5 Conclusions and Future Work
This article evidences that words of a same affective category have a homogeneous similarity, as stated in the hypothesis. This statement is supported by the results, which show a low standard deviation of the similarity of words that make up an affective category.
The results obtained so far show the usefulness of similarity to enrich a lexicon, for example, when identifying words regarding their diffuse classification or when determining the intensity of words that belong to a same affective category. Regarding this, it is possible to add words that do not have affective ancestors to a lexicon tagged with intensities using synonymy relationships. For this, it is important to identify the words that will be used as pivots.
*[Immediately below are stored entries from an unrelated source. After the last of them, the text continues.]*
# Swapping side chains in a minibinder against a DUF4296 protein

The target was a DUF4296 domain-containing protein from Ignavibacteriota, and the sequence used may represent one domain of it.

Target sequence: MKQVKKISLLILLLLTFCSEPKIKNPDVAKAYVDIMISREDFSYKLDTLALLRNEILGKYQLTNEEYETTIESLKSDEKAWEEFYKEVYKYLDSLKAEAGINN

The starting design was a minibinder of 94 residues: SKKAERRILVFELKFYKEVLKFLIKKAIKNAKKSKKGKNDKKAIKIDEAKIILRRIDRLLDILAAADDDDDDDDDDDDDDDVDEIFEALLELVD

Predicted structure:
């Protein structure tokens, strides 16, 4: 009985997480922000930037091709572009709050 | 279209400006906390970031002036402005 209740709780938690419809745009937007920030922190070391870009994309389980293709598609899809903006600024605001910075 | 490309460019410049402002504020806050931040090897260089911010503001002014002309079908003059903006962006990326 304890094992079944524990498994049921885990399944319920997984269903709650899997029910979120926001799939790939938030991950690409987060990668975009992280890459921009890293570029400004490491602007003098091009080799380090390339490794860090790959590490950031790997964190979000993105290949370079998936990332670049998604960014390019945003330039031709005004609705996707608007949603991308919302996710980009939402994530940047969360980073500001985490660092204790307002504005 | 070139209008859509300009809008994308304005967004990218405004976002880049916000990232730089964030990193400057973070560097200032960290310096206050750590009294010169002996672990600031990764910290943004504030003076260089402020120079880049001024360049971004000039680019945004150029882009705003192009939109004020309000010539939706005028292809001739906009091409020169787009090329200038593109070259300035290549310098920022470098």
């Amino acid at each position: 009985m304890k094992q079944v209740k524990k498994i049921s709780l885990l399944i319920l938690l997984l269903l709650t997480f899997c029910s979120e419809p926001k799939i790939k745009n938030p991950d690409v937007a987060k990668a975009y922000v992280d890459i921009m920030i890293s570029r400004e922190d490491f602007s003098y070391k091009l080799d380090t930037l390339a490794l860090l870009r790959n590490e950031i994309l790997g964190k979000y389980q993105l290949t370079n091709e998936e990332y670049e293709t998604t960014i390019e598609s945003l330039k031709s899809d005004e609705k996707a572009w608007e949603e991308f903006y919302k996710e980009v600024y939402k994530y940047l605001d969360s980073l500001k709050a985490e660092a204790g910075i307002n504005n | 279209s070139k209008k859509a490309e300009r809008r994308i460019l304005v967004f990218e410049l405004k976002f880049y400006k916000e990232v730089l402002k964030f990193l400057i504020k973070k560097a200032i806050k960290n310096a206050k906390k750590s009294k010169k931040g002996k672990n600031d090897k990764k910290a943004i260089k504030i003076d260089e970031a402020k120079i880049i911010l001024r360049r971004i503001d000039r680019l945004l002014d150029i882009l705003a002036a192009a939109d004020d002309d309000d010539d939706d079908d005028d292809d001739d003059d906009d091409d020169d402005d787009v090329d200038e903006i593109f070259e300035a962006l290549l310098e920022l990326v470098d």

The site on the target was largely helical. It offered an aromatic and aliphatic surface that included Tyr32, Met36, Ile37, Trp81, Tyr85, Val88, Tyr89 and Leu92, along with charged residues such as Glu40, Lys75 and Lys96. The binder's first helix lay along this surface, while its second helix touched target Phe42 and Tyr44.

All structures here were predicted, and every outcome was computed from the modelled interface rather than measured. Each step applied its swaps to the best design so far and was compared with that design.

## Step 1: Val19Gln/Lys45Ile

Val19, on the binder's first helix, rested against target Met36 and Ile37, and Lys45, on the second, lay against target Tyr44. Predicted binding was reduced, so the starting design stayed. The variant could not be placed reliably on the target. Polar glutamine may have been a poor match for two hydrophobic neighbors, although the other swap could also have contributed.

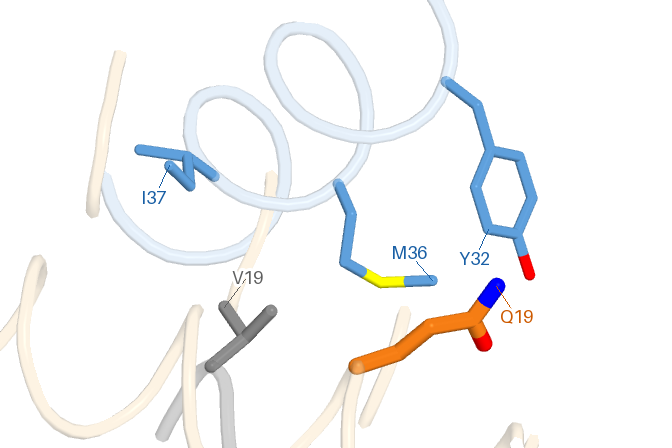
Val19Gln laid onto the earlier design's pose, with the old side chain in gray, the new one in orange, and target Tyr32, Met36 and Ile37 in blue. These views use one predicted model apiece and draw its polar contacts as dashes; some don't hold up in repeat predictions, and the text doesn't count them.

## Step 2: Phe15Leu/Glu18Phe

Although an antonym was used in this work, we believe that an intensity analysis requires a pivot that provides more meaningful information and that reduces the problem of metric's calculation based on IC, explained in the previous section. A priori, we believe it would be possible to obtain better results if a word with an opposite affective sense is used. For example, using Plutchik's taxonomy (8 emotions), this would require the re-classification of the lexicon based on Ekman's taxonomy (6 emotions).
The existence of mechanisms that improve the treatment of antonym relationships in WordNet, as well as the implementation of other similarity semantic metrics, would allow, with less effort, to improve affective knowledge bases, such as lexicons or dictionaries, considering, for example, the use of relationships of transitivity and of the semantic type for the analysis of knowledge structures.